Hap McSween and Gary Huss' Cosmochemistry is going to change that. The text is engaging and very accessible. Its introductory chapters provide a bridge between my last contact with chemistry (a college intro course) and the current state of the field. For example, the second chapter, on nuclides and elements, goes all the way back to the basics with definitions of atoms, isotopes, elements, and the periodic table. But McSween and Huss make it worth my while to read even this most basic review. They slice and dice the periodic table in ways different from a standard chemical textbook, comparing properties of the elements that are more meaningful in geological or astronomical contexts (and they explain why geology and astronomy require different takes on chemistry). A chapter on the origins of the elements explains how stars produce the stuff of the universe; the next two chapters examine which stuff our corner of the universe is made of.

There are chapters on presolar grains; meteorites; cosmochemical and geochemical fractionation; radioisotope chronology; volatile elements; asteroids; comets; planets (the Moon and Mars as case studies); and finally, a chapter drawing on all of the preceding work to tell the current stories for how the solar system came to be. An appendix provides brief explanations of a couple of dozen different analytical techniques commonly used in cosmochemistry. The authors do an excellent job of separating the factual (e.g. observed elemental abundances) from the interpretations that explain these observations, and they clearly indicate where there is more or less uncertainty about those interpretations.

The book's chapters are divided into many short sections with bold headers, ranging in length from a single paragraph to just a few pages, which makes it extremely easy to use as a reference. My one complaint here is that the index is not very detailed. But the chapters are so rigorously organized that perhaps a more detailed index would be redundant. Each chapter closes with several review questions helpful for checking your understanding of the chapter, as well as one or two mini-reviews of suggested works for further reading, and a list of references.

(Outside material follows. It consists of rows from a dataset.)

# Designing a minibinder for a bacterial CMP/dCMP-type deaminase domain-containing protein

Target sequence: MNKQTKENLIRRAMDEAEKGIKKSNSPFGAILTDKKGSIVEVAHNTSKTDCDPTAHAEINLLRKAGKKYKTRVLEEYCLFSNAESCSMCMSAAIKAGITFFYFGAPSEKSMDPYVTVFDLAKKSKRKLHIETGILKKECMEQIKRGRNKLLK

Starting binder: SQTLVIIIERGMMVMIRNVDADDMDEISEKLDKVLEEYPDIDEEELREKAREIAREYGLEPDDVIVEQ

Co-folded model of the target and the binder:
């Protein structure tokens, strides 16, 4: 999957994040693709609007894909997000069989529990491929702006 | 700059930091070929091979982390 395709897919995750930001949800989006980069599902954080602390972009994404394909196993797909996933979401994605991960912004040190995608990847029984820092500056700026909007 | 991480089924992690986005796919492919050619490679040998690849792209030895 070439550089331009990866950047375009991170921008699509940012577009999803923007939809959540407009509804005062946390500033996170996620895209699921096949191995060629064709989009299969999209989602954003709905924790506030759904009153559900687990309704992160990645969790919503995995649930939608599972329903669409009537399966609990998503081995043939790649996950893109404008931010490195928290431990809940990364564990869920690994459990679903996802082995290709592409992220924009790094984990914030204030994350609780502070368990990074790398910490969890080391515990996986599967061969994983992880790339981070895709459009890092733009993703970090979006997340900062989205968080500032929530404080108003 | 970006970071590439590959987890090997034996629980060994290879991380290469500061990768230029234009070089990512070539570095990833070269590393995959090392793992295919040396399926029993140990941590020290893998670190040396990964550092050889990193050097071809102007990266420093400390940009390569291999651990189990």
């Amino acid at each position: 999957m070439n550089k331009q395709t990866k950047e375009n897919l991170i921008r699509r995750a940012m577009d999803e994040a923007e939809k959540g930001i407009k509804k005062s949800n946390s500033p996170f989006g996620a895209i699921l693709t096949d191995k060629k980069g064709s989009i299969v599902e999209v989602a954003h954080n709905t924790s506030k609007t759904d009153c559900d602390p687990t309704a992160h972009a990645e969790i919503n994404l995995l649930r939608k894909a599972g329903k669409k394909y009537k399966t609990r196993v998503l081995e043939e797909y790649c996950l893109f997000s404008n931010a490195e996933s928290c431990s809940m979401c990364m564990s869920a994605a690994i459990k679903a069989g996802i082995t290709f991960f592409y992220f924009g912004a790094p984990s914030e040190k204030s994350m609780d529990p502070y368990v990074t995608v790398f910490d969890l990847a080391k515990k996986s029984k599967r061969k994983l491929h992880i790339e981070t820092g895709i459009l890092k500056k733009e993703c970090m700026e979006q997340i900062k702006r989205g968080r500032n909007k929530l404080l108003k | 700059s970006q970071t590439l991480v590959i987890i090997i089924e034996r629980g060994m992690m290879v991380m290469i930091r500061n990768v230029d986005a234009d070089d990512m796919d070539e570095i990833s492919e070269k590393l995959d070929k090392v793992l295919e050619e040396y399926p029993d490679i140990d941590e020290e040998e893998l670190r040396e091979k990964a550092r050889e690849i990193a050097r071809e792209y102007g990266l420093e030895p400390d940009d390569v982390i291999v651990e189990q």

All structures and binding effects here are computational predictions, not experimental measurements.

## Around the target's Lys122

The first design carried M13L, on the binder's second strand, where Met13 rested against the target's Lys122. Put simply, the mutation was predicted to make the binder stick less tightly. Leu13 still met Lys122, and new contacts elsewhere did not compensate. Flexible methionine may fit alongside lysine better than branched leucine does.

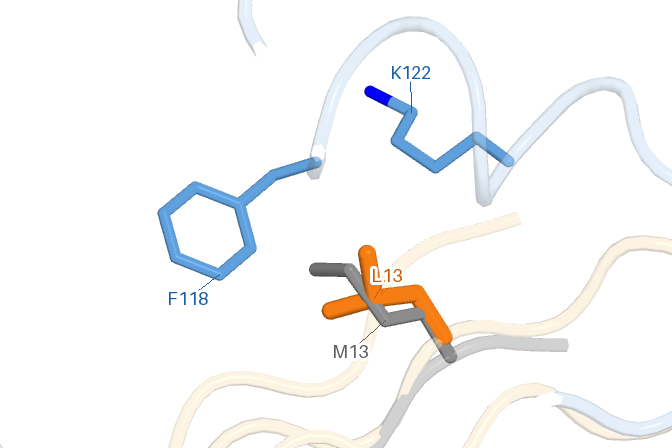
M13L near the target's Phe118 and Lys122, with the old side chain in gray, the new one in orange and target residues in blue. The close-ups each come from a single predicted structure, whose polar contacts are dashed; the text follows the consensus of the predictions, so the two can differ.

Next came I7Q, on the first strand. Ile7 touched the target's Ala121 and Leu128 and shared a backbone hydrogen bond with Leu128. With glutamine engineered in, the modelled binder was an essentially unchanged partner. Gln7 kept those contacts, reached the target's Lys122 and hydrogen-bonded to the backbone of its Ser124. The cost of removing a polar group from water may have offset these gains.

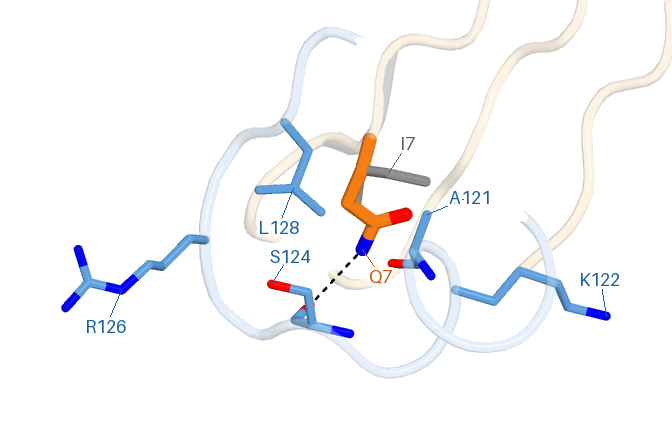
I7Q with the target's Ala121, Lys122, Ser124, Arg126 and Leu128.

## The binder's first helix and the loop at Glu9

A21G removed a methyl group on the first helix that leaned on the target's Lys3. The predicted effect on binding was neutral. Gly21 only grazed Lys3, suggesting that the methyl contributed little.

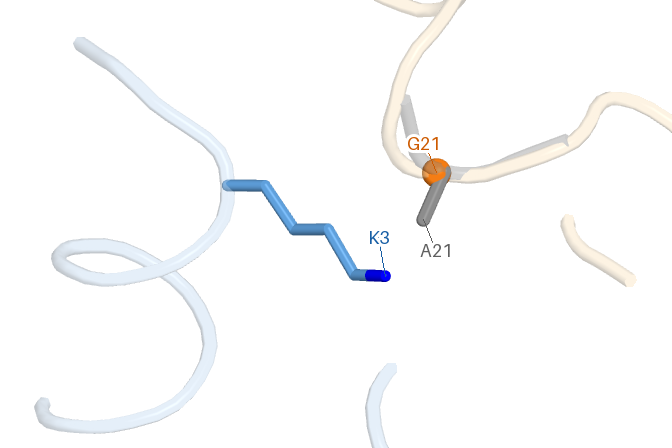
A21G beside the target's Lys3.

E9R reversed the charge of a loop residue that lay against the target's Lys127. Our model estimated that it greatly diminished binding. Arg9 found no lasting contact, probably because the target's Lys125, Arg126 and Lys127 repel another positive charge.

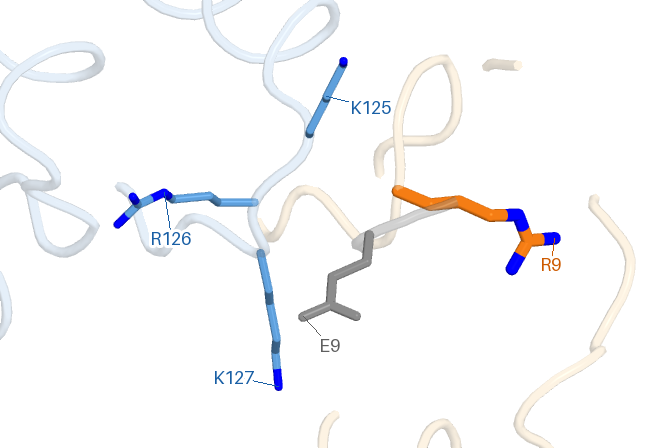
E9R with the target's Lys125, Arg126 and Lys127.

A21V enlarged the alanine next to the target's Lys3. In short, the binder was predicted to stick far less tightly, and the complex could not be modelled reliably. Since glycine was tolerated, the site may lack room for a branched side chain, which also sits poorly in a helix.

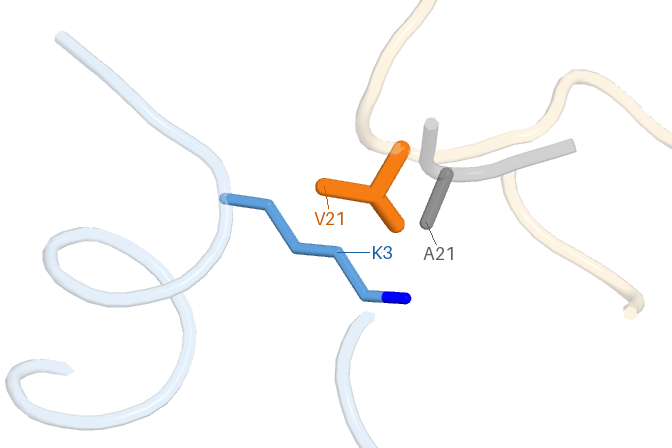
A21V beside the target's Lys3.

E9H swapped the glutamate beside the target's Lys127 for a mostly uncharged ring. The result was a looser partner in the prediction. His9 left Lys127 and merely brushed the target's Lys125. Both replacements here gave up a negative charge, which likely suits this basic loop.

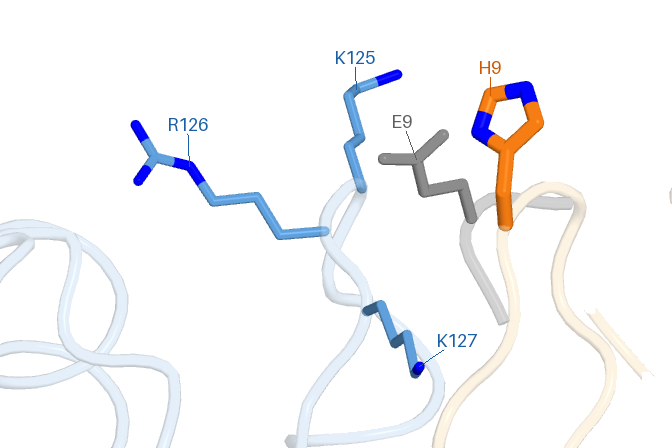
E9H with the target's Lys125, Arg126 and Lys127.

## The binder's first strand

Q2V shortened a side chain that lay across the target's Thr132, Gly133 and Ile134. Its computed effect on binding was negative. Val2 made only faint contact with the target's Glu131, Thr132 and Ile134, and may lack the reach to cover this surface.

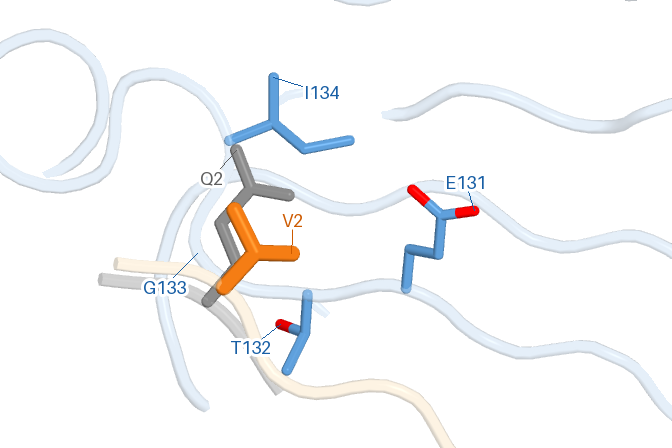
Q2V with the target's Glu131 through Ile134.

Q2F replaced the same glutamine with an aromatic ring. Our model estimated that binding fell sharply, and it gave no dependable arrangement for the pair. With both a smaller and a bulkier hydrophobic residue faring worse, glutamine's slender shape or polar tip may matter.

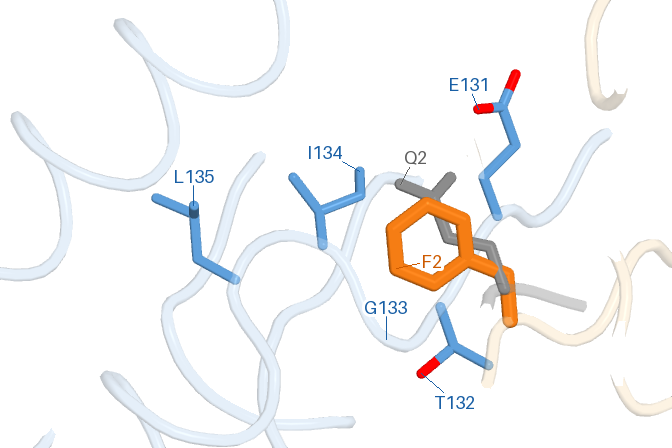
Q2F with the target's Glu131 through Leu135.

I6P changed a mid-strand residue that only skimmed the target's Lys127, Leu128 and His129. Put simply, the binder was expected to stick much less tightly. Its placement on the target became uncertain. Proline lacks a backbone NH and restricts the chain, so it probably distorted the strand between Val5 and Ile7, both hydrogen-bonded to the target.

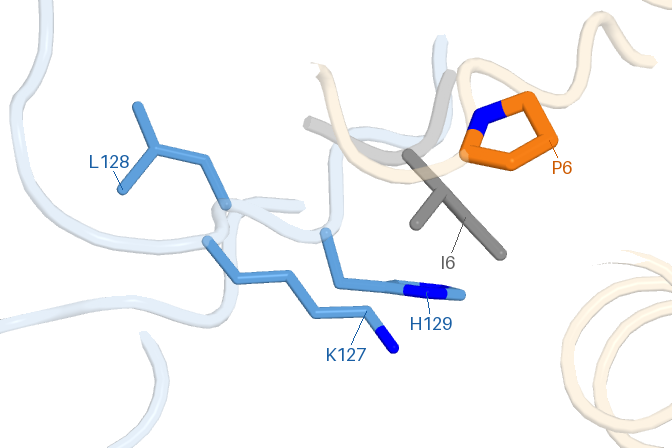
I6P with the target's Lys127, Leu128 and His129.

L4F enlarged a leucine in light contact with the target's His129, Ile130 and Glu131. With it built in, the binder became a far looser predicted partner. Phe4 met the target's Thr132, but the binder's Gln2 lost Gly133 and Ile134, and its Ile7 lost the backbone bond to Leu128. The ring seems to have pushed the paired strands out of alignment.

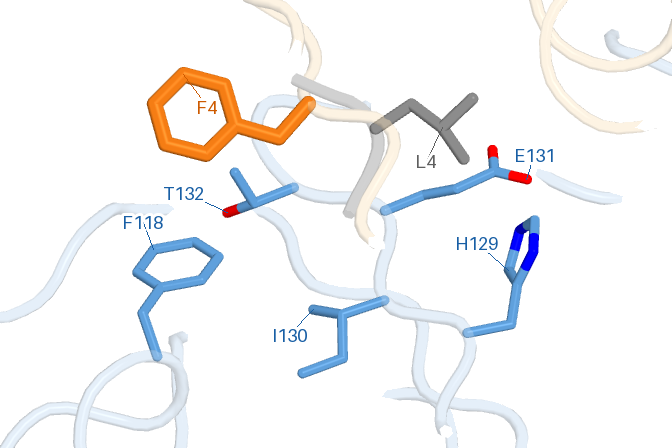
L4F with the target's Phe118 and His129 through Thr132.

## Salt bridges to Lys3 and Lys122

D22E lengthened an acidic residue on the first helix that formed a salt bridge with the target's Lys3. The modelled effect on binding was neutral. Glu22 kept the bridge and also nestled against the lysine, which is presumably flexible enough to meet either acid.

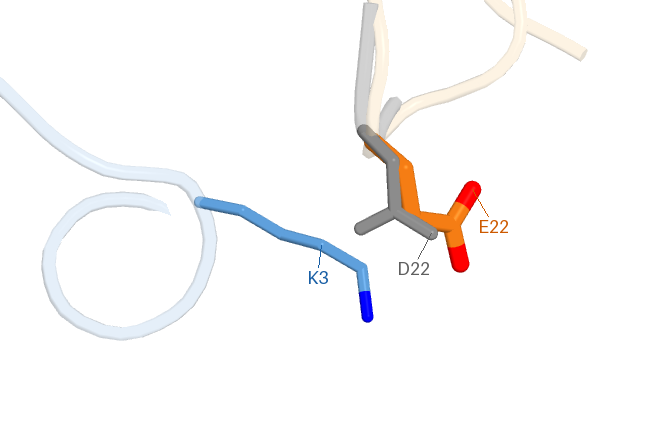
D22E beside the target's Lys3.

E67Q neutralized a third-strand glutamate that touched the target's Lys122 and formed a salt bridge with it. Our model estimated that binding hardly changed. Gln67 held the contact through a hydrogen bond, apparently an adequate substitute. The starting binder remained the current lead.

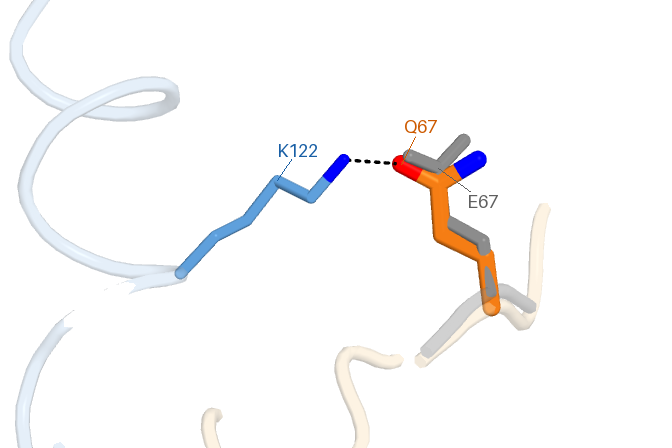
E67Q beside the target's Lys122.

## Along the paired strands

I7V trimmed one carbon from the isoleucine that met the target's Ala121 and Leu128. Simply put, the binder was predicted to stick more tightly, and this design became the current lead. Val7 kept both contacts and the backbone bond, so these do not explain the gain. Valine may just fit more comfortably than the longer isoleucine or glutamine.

McSween and Huss tell lots of great stories about the people involved in solving some of the mysteries of the solar system's formation, both past and recent. For the most part, these stories are contained in boxes separate from the main text, giving the reader a choice between focusing on the main scientific point or reading about the often circuitous paths by which we have arrived (or not arrived) at explanations. Also contained in boxes are sections that drill down into interesting details that go beyond the scope of the main text  -- for example, oxygen isotopes in the Sun, or the common minerals in meteorites --  which is, I think, a great device for including useful information while preventing it from derailing a chapter.

When I reviewed Jay Melosh's textbook Planetary Surface Processes last year, I concluded:

Ultimately, this is a physics text, so it does not go into much detail on the chemistry of the solar system except where it most directly affects physical processes. I would love to see another book that takes the same organizational approach as Planetary Surface Processes, beginning with the composition of the nebula that formed the solar system, and walking through the chemical processes, major to minor, that differentiated this primordial cloud into the diverse compositions of planets, moons, cores, mantles, crusts, atmospheres, and dust that we see today. Who's going to write that one?

I want to thank Jennifer Piatek for pointing me to Cosmochemistry in a comment on that post! It's exactly what I was looking for. Now I need a textbook on space geomorphology, which I believe exists in Ron Greeley's posthumously published book, Introduction to Planetary Geomorphology, set for an April 30 release. I don't even need to review that to know it's going to be excellent...which is good, because I received a notice from Cambridge last week that my requested free advance review copy is "backordered"!